Here is the camshaft card. It tells a lot of information about the camshaft. It also tells where to degree the camshaft - We'll cover that in depth later.
Camshaft markings. I have to send this camshaft back for a regrind. I'm not too happy about that and hope it isn't a problem later on down the road.
A few things to note here. First of all, the camshaft driven gear washer has been ground enough to allow the cam pin to slide out. Very bad. Secondly, the cam chain is worn out and loose on the right side!!!! Mick, what the heck are you doing??? Idiot. Man, you are on your toes out there! Calling me on EVERYTHING! Okay, truth is I plan to use a Danny Bee Belt Drive. I use old components when mocking up an engine to check piston to valve clearances during the WORST conditions. I'll explain more later. I have this camshaft degreed straight up. Straight up was about 1/2 of a degree off from the camshaft card specification. More on degreeing the camshaft later too.
The pin bushing is lubed.
The piston is held agianst the head to make sure the big intake valve lines up with the large machined clearance of the piston, and also matched my notebook drawing that I made during dissambly.
I just like the shiny new parts.
The cylinder and piston sides get lube.
Yep, you know what I am about to say next. Notice the bearing is offset to the left a little on the rod. This is the #1 assembly. Is shares the crankshaft journal with #5. Looking at the picture, #1` will sit to the right of #5. The bearing sits close to the "inside" of the shared crankshaft space. The wide space goes towards the chamfered radius on the crankshaft.
Bet you never realized how close the crankshaft counter weight came to the bottom of the piston. Did you? Okay, so you did, well, here's a picture of that anyway.
Checking the larger L19 rod bolts for proper clearance with the stroker crankshaft.
There is an actual procedure for finding "top dead center". I'm getting tired of typing, so you'll have to read up on that yourselves in the Engine Blueprinting book you are going to run out and purchase. The procedure is in the rebuild manual too. Anyway, here is top dead center.
Here is how much higher the block deck is than the piston. When calculating compression ratio, 0.023" will be a negative number since the piston sits in the "hole" 0.023"
The stud threads are lubed and installed.
The solid roller lifters are cleaned, assembled, lubed and installed. Lube not shown in picture.
I never noticed how close the retaining bar is to the top of the lifter bore until looking at this picture. I'll have to make sure I double check that clearance.
Clay is on the piston valve reliefs.
Another view.
The clay is lubed so the valves don't stick to the clay. Talkum powerder is commonly used also.
The head is installed and torqued properly in place - A mock up head gasket was used, not shown in picture. I almost got that one past you... not!
My pushrod is about this much too short for a good mock up. That is about 1/2". Going to have to get the real measuring adjustable pushrod during final engine assembly.

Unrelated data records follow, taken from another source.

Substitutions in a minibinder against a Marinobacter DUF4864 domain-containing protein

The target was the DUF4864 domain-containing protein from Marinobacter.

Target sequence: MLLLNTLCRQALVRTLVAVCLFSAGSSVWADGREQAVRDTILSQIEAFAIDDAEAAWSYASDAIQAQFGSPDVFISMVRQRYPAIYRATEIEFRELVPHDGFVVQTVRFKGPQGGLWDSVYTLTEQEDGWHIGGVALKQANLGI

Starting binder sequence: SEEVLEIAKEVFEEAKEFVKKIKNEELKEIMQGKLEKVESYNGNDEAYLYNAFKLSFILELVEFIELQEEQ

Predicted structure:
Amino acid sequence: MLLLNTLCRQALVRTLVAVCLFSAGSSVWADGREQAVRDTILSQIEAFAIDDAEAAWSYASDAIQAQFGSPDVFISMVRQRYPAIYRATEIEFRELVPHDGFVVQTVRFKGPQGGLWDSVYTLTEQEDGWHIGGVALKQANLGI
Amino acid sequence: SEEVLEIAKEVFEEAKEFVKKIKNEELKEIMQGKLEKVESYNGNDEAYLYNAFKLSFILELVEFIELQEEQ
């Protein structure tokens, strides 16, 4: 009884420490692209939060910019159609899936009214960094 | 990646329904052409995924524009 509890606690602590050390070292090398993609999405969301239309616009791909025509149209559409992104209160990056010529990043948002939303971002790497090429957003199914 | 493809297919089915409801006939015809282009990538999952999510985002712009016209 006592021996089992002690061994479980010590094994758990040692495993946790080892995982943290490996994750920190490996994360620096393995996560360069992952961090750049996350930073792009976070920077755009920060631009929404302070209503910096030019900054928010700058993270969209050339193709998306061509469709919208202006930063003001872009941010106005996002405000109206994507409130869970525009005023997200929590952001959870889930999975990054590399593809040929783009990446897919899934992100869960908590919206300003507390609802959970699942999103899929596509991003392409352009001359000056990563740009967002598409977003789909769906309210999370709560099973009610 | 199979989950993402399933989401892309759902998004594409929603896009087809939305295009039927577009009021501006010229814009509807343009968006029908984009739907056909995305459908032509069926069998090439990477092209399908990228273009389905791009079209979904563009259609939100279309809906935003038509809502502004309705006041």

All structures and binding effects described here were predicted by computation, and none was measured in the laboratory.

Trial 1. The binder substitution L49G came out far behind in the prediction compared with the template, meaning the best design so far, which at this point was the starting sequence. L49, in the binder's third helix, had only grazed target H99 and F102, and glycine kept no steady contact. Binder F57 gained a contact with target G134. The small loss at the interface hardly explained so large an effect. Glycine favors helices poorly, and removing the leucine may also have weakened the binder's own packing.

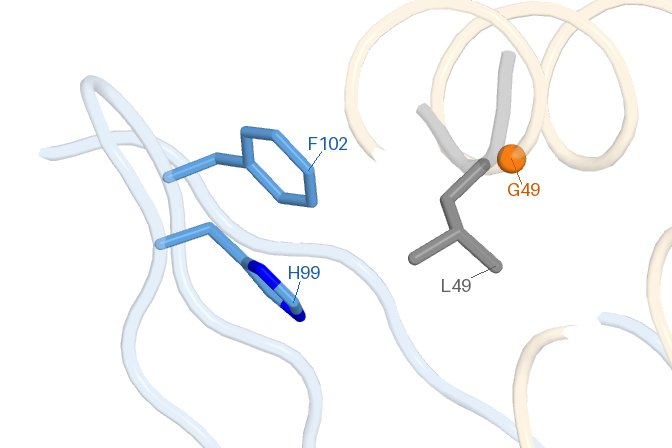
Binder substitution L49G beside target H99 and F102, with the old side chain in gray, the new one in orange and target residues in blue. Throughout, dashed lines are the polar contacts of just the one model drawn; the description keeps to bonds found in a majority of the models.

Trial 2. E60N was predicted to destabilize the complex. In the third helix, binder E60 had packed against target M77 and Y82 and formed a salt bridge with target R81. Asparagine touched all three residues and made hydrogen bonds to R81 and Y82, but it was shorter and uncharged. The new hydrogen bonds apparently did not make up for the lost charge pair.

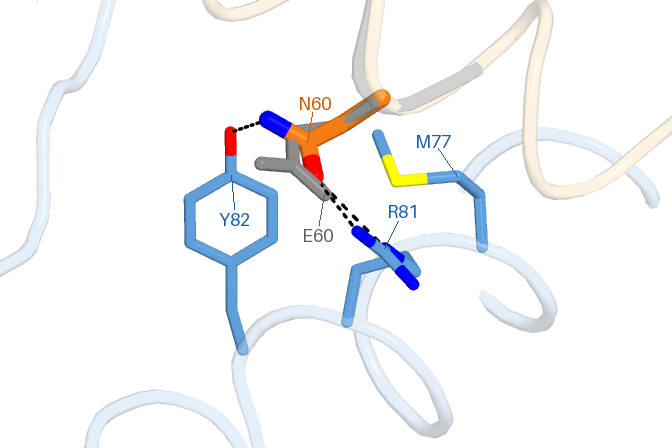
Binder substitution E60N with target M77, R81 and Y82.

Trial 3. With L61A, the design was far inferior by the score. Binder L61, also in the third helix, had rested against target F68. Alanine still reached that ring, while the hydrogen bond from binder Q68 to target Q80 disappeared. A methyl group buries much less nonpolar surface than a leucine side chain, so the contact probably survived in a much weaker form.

Remember that worn out timing chain? Here's why. I rotated the engine clockwise, then counter-clockwise to leave two valve marks in the clay for worst possible scenereo.
The clay is sliced in sections and the closest clearance is measured (deepest dent in the clay).
I cut little sections at a time, like cutting a pie. I put all the measurements in my notebook. Piston to valve clearance is 0.091" at the closest using a 0.040" thick head gasket. 0.080" is the minimum. Yea, yea, wow, you are good. I too noticed the exhaust valve did not leave an indention on the clay. Makes me wonder if that camshaft is really cut correctly on the regrind. Originally, the camshaft was cut with only a 0.592 lift on the exhaust side and the intake side was correct with a 0.676. I'd think a true 0.664" exhaust lift would leave some kind of indention.
The rotating assembly is back at the machine shop getting balanced. VERY important step in engine building and engine longevity. Almost as important as keeping dirt out of the engine. LOL!!!!